* Task directions *
In the records, each line holding "swaps" must be reported.

* Data extract *
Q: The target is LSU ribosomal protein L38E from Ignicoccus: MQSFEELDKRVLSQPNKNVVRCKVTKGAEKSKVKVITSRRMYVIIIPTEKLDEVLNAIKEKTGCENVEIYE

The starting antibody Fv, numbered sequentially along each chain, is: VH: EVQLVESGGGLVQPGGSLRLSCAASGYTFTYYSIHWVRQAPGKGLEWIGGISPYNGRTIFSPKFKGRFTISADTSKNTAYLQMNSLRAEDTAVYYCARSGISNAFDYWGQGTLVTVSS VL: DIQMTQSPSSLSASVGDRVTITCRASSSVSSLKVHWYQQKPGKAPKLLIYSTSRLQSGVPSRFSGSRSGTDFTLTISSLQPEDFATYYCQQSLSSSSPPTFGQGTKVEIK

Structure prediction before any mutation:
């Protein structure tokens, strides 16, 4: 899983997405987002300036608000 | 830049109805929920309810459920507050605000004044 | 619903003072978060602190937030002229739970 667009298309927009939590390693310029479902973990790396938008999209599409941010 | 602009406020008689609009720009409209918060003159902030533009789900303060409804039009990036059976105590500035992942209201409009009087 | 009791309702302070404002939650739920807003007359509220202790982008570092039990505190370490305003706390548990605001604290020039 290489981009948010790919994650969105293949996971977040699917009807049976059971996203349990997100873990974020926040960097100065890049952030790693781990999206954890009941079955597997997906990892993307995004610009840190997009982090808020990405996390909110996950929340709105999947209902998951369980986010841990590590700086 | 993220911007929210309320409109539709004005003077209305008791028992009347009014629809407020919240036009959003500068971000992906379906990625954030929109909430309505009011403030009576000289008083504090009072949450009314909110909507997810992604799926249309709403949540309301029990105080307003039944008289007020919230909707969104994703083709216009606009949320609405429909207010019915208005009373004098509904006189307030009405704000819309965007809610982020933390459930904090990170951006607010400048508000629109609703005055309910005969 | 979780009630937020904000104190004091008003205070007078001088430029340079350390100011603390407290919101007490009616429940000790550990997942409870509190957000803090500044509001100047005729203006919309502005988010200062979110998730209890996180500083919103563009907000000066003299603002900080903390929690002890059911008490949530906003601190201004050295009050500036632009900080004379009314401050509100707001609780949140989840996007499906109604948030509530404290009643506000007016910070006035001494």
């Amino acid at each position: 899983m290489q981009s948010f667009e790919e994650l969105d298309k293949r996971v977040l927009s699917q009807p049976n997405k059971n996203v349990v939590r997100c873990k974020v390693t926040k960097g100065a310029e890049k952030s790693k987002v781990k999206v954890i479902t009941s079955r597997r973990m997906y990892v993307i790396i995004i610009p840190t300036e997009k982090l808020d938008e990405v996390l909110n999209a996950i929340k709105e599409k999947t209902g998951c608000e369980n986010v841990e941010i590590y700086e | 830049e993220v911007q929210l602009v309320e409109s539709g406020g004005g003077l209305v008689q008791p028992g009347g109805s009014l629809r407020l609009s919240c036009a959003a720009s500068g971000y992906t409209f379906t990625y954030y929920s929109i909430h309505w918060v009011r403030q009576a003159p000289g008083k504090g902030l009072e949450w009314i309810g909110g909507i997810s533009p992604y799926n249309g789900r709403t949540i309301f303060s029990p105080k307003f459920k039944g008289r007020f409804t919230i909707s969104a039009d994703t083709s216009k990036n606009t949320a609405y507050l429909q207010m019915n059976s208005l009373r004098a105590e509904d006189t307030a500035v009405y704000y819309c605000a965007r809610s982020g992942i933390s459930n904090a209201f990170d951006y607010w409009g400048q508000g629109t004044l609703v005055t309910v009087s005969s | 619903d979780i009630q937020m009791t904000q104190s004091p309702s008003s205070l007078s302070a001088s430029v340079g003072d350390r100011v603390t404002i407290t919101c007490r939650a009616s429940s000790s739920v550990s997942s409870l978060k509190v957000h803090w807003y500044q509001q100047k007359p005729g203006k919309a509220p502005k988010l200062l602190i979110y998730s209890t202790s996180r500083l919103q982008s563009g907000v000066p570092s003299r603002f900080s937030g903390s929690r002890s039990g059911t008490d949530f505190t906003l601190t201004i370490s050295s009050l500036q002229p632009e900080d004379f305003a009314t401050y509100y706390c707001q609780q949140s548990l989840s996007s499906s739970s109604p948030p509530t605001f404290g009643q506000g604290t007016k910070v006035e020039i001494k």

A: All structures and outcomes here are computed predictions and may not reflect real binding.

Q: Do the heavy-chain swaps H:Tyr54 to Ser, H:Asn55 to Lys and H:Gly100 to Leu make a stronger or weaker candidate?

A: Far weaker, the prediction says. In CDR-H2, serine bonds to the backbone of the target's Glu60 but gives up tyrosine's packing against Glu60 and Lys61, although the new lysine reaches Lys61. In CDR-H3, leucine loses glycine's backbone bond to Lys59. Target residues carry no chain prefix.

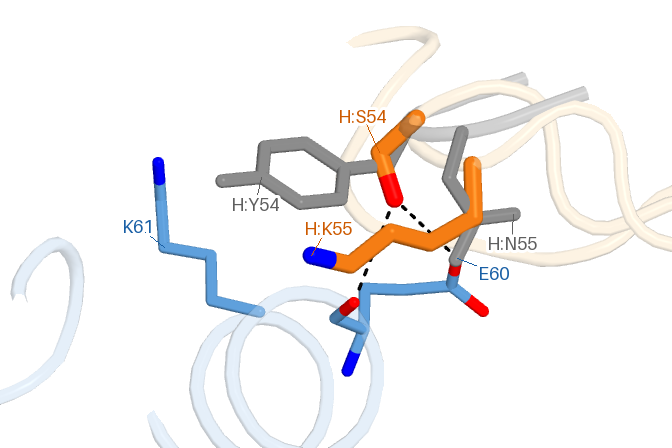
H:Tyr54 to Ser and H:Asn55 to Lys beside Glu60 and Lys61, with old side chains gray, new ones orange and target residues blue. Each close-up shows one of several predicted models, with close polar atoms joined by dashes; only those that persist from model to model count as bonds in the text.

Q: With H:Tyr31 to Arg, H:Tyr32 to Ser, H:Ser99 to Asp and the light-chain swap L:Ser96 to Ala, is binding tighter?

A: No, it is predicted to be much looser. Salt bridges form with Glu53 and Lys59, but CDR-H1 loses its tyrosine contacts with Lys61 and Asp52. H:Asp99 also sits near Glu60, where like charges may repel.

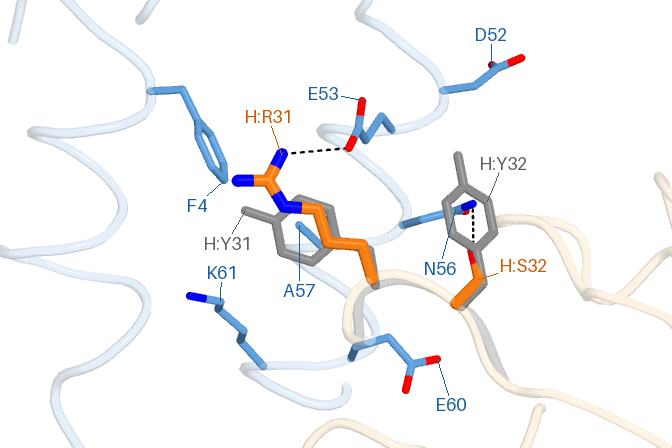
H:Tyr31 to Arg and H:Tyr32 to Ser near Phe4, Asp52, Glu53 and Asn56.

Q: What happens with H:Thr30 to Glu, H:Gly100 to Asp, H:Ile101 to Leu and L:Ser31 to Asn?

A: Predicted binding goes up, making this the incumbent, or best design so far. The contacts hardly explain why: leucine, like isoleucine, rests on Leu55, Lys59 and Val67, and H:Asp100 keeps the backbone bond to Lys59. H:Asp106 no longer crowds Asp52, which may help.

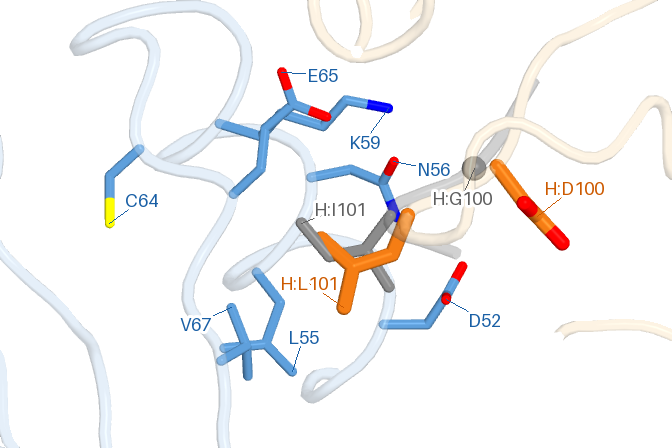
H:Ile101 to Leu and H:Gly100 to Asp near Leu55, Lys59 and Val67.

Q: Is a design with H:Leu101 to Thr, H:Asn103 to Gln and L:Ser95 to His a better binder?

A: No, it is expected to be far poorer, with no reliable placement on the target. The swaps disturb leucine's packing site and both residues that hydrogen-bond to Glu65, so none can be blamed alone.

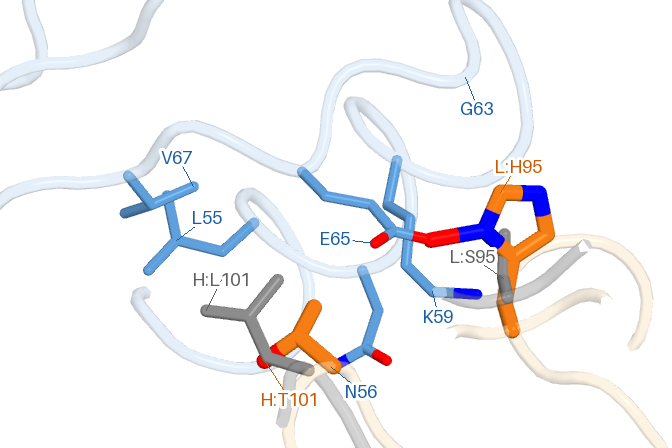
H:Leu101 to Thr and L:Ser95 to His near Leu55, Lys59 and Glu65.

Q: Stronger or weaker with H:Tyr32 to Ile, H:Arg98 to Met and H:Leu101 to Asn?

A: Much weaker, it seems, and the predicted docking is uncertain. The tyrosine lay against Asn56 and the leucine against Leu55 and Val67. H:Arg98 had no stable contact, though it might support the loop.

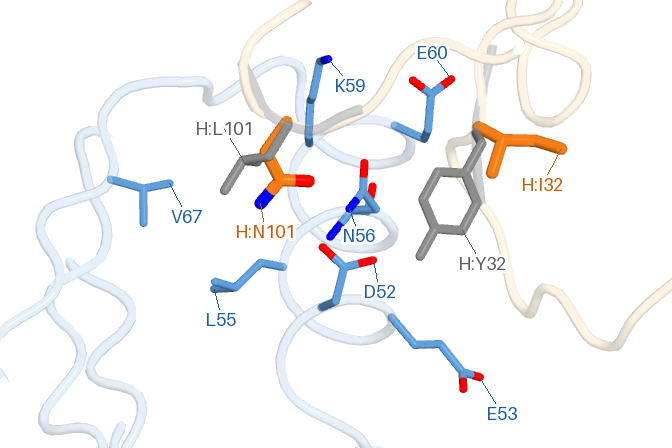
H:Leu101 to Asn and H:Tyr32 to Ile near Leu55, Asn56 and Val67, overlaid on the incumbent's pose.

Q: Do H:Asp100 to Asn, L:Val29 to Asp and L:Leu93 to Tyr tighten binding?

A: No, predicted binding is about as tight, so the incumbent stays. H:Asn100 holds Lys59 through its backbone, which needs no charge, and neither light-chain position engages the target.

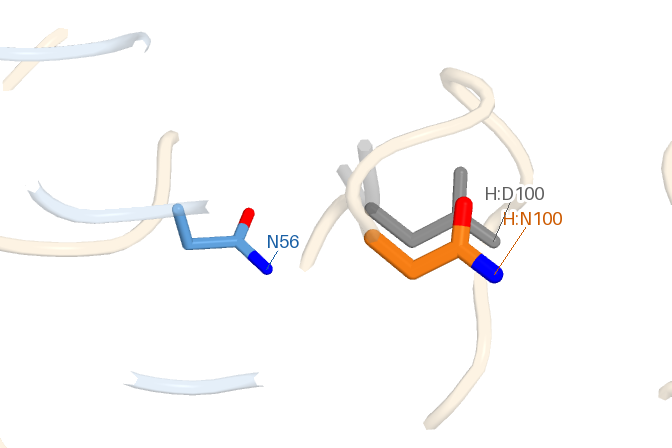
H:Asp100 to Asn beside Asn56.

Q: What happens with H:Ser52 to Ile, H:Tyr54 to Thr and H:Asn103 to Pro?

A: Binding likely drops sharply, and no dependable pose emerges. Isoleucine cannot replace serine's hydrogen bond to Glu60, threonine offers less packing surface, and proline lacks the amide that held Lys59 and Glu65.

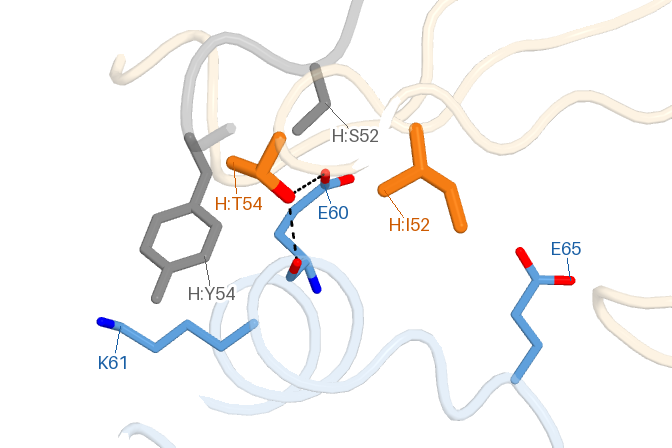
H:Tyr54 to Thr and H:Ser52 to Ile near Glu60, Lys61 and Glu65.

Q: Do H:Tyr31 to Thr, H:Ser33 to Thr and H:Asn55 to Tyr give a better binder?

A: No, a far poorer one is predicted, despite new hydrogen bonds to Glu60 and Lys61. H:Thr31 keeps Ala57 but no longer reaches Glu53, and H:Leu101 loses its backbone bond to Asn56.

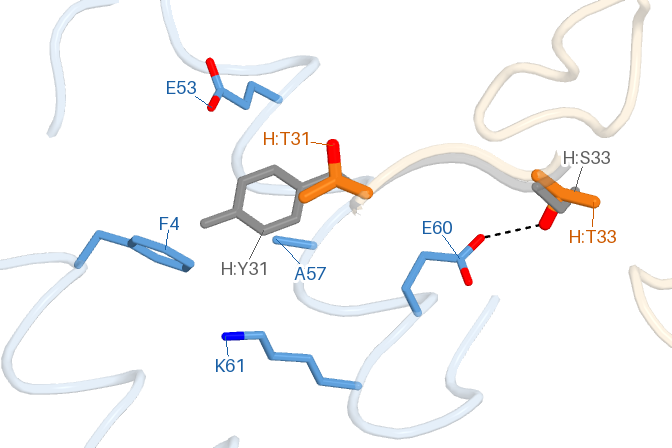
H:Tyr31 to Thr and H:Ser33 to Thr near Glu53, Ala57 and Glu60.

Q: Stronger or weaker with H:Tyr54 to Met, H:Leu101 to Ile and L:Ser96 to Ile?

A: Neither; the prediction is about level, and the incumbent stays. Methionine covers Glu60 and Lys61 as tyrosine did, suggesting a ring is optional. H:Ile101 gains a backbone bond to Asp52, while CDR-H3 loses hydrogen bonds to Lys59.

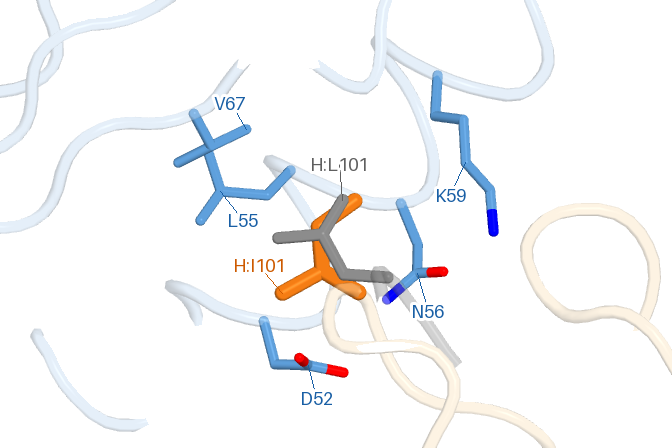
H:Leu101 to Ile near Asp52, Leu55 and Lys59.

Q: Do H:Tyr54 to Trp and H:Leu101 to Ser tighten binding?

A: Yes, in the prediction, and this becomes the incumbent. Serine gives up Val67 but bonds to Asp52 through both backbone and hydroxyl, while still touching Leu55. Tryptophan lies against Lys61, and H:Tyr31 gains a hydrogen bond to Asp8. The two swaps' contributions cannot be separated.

* Result for this task *
Q: Do the heavy-chain swaps H:Tyr54 to Ser, H:Asn55 to Lys and H:Gly100 to Leu make a stronger or weaker candidate?
A: No, it is expected to be far poorer, with no reliable placement on the target. The swaps disturb leucine's packing site and both residues that hydrogen-bond to Glu65, so none can be blamed alone.
A: Yes, in the prediction, and this becomes the incumbent. Serine gives up Val67 but bonds to Asp52 through both backbone and hydroxyl, while still touching Leu55. Tryptophan lies against Lys61, and H:Tyr31 gains a hydrogen bond to Asp8. The two swaps' contributions cannot be separated.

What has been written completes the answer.